D as Turnen hat ein Problem. Ein Problem, das seit fast einem Jahr in der Öffentlichkeit verhandelt wird. Es geht um ein Trainingsregime, in dem Gewalt ausgeübt wird, vor allem psychische Gewalt: absolute Macht und Kontrolle der Trainer:in, subtiler Druck und explizite Strafmaßnahmen, das Ignorieren von Verletzungen, die ständige persönliche Erniedrigung der Schutzbefohlenen, nicht nur, aber insbesondere im Kontext des Gewichts der Turnerinnen.
So geht Leistung, ist die Überzeugung vieler, und für Leistung, also Medaillen, wird man schließlich als Trainer:in im Hochleistungssport bezahlt. Das Problem gibt es auch in Deutschland, wie die Ende Januar veröffentlichte Zusammenfassung der Untersuchung von Vorwürfen, die Chemnitzer Turnerinnen gegen ihre Cheftrainerin erhoben haben, belegt. Die Trainerin ist suspendiert. Der Verband spricht jetzt von einem Kulturwandel.
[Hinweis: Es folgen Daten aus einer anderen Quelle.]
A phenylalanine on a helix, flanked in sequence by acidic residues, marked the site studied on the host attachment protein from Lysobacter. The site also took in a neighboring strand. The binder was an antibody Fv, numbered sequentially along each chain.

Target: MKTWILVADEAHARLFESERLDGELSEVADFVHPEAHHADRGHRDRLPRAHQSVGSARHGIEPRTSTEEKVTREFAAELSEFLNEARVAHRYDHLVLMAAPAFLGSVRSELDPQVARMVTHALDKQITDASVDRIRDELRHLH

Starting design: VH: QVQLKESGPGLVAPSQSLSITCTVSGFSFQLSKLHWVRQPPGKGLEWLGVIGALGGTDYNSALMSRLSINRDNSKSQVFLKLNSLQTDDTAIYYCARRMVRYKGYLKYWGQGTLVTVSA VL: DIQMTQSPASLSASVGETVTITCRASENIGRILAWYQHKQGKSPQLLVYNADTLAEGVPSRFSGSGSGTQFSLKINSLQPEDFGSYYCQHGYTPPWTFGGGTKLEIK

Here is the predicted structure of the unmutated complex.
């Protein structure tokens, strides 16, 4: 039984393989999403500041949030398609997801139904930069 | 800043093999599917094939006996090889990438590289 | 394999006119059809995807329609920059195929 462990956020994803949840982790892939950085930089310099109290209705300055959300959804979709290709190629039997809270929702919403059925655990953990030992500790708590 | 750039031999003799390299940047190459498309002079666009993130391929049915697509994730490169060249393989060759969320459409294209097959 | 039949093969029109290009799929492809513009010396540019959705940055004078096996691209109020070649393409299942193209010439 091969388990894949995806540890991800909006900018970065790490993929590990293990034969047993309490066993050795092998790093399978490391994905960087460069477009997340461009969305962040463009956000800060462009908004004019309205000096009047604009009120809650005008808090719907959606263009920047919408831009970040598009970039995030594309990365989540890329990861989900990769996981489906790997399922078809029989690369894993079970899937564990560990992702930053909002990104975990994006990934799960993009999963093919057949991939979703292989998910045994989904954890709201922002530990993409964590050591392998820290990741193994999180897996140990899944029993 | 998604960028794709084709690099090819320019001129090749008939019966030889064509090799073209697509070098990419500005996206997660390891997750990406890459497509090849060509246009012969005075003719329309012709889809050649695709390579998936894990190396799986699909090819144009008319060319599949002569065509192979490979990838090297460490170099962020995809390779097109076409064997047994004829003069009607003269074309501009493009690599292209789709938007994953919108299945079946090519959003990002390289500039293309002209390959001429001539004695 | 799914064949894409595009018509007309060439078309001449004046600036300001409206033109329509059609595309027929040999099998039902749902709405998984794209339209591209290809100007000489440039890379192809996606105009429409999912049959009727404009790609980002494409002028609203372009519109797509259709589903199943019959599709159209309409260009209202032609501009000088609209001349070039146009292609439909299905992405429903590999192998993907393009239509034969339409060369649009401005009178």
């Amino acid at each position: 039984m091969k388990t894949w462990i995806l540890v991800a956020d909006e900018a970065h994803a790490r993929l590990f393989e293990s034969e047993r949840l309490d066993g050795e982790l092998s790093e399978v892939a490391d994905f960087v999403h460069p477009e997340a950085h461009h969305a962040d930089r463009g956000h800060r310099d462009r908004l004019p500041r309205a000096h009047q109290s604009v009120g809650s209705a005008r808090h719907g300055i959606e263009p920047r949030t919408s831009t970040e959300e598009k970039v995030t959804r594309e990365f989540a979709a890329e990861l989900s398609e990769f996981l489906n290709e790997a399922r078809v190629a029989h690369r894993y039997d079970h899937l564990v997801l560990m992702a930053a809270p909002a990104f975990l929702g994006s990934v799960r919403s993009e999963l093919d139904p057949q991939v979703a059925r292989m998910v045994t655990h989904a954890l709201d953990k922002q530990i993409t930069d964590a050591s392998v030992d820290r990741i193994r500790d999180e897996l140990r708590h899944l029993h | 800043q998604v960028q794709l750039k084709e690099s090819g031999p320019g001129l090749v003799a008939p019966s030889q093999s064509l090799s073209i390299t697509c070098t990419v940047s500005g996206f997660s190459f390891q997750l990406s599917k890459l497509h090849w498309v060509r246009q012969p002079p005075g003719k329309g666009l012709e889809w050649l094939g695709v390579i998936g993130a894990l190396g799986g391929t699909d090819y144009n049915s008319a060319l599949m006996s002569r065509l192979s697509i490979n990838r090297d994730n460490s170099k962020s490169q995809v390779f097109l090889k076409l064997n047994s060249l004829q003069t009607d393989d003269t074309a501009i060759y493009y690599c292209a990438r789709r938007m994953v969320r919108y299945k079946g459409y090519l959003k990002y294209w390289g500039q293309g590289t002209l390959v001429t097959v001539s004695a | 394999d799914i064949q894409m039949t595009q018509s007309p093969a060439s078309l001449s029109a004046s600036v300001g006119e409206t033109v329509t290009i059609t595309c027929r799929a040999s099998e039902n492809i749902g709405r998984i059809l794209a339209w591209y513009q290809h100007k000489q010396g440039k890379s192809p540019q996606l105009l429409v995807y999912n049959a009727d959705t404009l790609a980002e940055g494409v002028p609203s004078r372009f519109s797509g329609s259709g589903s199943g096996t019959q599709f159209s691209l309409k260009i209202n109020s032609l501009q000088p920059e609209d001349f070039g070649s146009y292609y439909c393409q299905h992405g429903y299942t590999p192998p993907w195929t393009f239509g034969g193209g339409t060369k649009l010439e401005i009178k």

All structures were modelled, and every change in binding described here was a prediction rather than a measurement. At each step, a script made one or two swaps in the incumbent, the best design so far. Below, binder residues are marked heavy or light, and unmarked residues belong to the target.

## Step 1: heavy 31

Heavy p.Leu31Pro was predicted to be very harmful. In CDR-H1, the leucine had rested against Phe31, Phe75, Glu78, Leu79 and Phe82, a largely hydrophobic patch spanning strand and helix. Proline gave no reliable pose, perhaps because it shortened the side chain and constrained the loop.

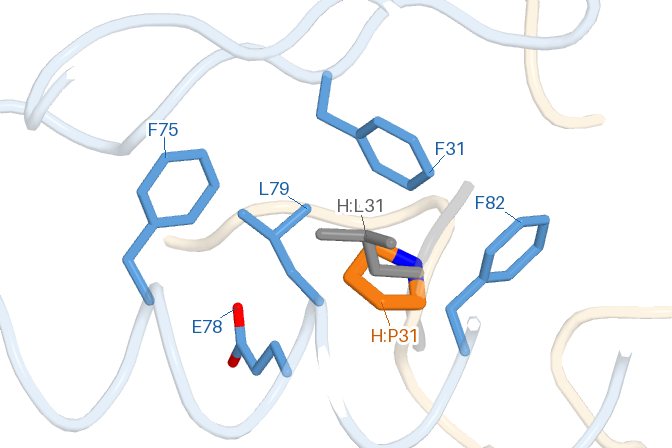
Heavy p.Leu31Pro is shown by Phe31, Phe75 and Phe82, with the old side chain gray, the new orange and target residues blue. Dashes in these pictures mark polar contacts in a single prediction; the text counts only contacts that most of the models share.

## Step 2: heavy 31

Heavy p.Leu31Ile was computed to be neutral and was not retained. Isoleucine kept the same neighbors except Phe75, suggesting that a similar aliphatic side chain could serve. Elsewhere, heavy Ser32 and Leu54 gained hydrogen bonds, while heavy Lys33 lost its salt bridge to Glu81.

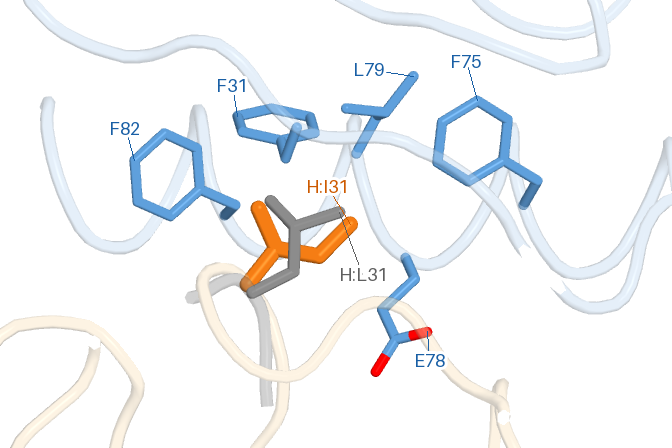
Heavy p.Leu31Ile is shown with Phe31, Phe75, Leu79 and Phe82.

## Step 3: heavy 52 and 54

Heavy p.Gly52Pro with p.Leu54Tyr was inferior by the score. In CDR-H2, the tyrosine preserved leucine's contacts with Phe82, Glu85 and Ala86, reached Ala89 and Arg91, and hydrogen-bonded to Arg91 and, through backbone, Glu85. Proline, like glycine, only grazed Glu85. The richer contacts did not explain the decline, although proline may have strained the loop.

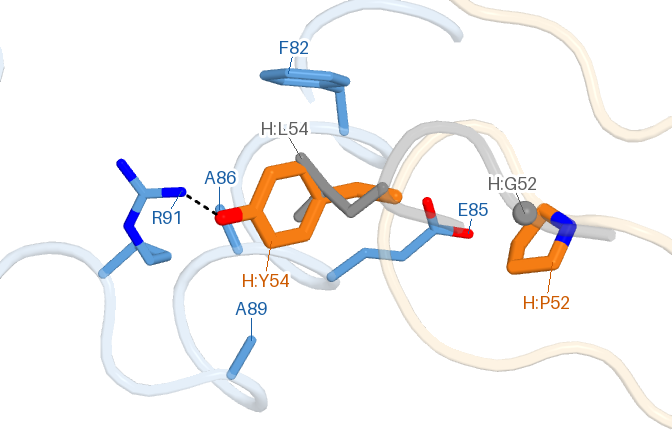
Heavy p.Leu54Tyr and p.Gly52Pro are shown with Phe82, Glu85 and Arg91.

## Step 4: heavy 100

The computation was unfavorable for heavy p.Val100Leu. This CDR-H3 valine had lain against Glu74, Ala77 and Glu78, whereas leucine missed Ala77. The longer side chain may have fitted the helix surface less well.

So weit, so bekannt. Und jetzt? Bei der EM startet Sarah Voss in einem Ganzkörperanzug. Der Verband formuliert eine Pressemitteilung, in der er auf seine Maßnahmen zur „Prävention sexualisierter Gewalt“ hinweist und formuliert zum Auftritt von Voss: „Der Deutsche Turner-Bund sieht diesen Schritt als ersten wichtigen Baustein, um das Wohlbefinden aller Athletinnen in den Turn-Sportarten zu stärken und eine offene Kultur im Hinblick auf das Tragen von Wettkampfbekleidung zu schaffen.“ Dann titelt eine erste Meldung: „Sarah Voss gegen Sexualisierung“. Mit diesem Stichwort rollt die Welle los: „Sexismus-Protest!“, „Aufbegehren in Hosen“ – und schwups! wird es eine „Revolution“ im Frauenturnen.
Fremde Federn
Daran ist so gut wie alles falsch. Zum einen die Chronologie: Der Verband, der dieses Trikot nun als „wichtigen Baustein“ in seinem Kulturwandel vereinnahmt, hat – so schreibt er es Ende Januar 2021 selbst – gar nicht geahnt, was für schlimme Dinge in deutschen Turnhallen geschehen. Die Initiative zum Ganzkörperanzug hingegen stammt aus dem Frühjahr 2020 – Cheftrainerin Ulla Koch hatte sie angestoßen, nachdem ihre Athletinnen vom persönlichen Unwohlsein im Kurzdress berichtet hatten.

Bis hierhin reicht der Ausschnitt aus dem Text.